- _Work instruction_
Your task is to copy the stretch of lines in the records below that begins with the line containing "# Mutating a" and ends with the line containing "In silico complex, binder", exactly as written, with nothing added.

(Collected data)

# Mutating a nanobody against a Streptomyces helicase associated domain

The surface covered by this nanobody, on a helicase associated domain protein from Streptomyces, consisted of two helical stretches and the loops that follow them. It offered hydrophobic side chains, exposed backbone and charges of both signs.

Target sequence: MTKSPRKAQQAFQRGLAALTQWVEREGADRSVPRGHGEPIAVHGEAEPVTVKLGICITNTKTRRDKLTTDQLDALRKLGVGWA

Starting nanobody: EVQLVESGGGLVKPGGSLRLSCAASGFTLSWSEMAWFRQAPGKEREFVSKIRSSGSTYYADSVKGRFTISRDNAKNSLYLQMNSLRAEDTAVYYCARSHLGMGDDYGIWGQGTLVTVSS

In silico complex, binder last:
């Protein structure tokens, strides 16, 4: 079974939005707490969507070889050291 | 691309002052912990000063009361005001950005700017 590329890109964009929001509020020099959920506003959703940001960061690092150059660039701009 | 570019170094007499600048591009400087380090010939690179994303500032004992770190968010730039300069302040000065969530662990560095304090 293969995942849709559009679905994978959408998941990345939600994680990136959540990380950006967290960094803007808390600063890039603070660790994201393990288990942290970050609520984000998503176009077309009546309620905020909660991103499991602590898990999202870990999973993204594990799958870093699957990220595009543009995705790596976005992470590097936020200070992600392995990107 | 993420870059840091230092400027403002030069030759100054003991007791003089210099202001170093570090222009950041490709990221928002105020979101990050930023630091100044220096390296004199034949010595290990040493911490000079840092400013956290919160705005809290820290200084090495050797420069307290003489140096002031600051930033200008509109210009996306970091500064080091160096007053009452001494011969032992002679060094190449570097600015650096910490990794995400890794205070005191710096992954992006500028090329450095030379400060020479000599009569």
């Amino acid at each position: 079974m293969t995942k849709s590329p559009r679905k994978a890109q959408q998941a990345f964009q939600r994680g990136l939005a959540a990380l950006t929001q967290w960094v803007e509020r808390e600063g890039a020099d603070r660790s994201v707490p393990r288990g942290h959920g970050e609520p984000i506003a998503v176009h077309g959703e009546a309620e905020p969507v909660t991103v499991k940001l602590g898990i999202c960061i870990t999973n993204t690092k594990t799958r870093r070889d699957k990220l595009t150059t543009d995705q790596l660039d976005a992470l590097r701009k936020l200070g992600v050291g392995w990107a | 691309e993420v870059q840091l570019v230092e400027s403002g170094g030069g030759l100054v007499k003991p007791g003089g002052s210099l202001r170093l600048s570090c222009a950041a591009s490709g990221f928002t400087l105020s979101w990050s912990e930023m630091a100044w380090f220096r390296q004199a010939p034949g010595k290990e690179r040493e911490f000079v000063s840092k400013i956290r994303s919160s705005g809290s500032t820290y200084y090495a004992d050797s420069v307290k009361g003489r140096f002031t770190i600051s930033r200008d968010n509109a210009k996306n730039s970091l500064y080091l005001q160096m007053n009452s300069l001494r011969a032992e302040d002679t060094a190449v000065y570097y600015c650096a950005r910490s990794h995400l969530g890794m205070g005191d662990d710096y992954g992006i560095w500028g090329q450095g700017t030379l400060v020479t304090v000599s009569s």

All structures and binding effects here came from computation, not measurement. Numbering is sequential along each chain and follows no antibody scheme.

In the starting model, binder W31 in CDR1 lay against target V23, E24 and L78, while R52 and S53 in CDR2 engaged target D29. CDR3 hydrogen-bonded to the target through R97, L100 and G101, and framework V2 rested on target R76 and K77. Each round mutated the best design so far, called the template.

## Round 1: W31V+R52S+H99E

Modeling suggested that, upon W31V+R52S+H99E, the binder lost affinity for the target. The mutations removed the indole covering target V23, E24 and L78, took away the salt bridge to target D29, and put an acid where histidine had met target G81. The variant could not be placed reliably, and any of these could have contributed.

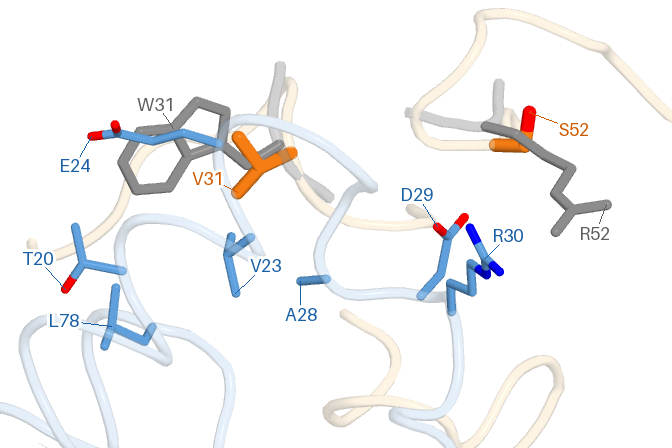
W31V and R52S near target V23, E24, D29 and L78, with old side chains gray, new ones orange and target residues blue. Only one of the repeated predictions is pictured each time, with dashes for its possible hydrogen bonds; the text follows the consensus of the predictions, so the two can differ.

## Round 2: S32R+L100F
...
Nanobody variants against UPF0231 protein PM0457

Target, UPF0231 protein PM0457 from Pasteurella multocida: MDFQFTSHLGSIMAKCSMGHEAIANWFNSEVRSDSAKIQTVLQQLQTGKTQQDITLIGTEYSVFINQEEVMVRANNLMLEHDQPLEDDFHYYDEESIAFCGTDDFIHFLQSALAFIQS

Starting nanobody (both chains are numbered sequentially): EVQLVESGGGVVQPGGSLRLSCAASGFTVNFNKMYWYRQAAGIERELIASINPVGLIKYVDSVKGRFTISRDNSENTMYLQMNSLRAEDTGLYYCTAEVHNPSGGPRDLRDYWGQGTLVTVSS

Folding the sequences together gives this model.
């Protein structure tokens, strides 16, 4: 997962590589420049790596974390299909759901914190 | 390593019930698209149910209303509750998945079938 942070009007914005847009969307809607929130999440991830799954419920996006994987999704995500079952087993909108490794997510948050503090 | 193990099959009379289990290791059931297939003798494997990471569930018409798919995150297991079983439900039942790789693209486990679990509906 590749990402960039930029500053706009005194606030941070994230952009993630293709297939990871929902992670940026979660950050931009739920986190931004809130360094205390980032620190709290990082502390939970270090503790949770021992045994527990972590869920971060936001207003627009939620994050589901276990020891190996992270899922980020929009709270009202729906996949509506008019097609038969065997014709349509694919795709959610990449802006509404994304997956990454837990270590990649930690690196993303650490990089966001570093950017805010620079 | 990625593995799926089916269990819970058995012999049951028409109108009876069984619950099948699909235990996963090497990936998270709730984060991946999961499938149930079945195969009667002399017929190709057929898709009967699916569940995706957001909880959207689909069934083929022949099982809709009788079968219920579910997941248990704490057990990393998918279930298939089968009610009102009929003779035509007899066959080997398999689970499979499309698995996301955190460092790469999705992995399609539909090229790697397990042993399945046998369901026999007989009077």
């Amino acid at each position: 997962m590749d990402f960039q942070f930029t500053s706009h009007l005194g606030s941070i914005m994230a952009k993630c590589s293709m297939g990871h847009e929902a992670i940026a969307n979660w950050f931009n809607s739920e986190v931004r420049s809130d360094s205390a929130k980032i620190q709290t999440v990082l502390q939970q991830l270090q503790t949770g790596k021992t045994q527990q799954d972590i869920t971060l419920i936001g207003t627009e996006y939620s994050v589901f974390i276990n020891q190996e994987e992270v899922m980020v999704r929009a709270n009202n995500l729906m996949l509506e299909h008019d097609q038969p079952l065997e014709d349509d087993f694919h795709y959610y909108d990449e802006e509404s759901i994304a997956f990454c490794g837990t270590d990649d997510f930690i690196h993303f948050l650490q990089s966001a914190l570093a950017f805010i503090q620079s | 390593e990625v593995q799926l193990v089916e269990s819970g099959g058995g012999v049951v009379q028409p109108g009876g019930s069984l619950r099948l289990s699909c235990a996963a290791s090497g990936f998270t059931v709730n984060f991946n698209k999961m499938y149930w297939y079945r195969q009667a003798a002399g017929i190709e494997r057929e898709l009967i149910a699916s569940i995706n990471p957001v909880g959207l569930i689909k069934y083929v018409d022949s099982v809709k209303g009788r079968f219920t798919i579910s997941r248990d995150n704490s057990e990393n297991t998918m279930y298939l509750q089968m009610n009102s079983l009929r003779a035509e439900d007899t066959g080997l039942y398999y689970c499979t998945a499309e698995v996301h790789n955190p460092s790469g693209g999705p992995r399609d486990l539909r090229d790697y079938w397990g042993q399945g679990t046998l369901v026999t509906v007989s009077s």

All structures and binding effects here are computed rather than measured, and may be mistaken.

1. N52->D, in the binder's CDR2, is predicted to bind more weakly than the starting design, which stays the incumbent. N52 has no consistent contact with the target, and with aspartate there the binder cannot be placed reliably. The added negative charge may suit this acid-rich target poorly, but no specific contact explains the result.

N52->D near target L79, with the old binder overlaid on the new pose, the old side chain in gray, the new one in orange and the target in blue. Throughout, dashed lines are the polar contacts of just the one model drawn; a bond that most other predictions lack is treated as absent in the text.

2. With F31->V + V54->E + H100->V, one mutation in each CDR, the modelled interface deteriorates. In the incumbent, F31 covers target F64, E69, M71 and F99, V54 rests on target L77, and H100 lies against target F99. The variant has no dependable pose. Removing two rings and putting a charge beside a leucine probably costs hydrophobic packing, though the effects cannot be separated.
---
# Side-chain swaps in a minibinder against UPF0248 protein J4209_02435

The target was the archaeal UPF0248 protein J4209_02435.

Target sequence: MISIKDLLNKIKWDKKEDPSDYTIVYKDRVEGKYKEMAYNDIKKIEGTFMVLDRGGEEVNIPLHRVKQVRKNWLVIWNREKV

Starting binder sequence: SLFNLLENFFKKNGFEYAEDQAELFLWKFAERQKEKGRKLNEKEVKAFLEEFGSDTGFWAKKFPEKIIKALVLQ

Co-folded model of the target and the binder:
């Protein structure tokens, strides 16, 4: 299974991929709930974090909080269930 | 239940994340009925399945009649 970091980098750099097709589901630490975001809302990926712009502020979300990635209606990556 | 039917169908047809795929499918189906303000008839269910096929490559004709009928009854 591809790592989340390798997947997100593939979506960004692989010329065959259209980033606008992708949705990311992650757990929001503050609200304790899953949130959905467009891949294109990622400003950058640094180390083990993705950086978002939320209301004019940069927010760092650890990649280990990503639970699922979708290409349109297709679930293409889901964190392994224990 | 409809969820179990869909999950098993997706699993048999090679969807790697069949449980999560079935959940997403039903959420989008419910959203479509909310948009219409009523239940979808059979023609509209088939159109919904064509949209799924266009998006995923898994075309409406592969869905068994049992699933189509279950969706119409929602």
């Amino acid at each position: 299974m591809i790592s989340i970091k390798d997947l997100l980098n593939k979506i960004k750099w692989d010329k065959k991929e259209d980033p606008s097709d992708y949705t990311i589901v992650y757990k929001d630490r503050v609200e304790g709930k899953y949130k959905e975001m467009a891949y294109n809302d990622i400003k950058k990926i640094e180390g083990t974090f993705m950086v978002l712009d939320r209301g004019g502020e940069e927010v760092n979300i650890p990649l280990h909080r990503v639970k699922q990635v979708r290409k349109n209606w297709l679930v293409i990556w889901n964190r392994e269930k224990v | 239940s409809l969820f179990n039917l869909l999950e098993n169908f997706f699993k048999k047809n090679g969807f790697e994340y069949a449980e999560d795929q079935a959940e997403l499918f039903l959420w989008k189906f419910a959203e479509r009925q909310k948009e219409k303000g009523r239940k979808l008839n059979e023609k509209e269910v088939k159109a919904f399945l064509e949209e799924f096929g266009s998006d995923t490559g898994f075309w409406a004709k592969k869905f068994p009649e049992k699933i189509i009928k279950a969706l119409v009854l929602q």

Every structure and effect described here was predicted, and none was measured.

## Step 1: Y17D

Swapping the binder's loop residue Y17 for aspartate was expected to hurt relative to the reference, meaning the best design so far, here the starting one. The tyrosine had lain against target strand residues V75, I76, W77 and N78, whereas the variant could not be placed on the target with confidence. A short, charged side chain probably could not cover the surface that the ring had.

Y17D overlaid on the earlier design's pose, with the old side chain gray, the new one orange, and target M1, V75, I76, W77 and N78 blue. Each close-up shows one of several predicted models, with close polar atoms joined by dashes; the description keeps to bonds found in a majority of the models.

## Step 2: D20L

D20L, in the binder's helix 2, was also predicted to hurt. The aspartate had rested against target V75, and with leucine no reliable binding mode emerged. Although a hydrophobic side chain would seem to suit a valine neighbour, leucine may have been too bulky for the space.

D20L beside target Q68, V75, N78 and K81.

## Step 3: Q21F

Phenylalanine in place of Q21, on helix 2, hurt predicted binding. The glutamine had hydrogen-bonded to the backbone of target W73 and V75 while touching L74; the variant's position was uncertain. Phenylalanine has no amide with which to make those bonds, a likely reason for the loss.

- _Answer to this problem_
# Mutating a nanobody against a Streptomyces helicase associated domain

The surface covered by this nanobody, on a helicase associated domain protein from Streptomyces, consisted of two helical stretches and the loops that follow them. It offered hydrophobic side chains, exposed backbone and charges of both signs.

Target sequence: MTKSPRKAQQAFQRGLAALTQWVEREGADRSVPRGHGEPIAVHGEAEPVTVKLGICITNTKTRRDKLTTDQLDALRKLGVGWA

Starting nanobody: EVQLVESGGGLVKPGGSLRLSCAASGFTLSWSEMAWFRQAPGKEREFVSKIRSSGSTYYADSVKGRFTISRDNAKNSLYLQMNSLRAEDTAVYYCARSHLGMGDDYGIWGQGTLVTVSS

In silico complex, binder last:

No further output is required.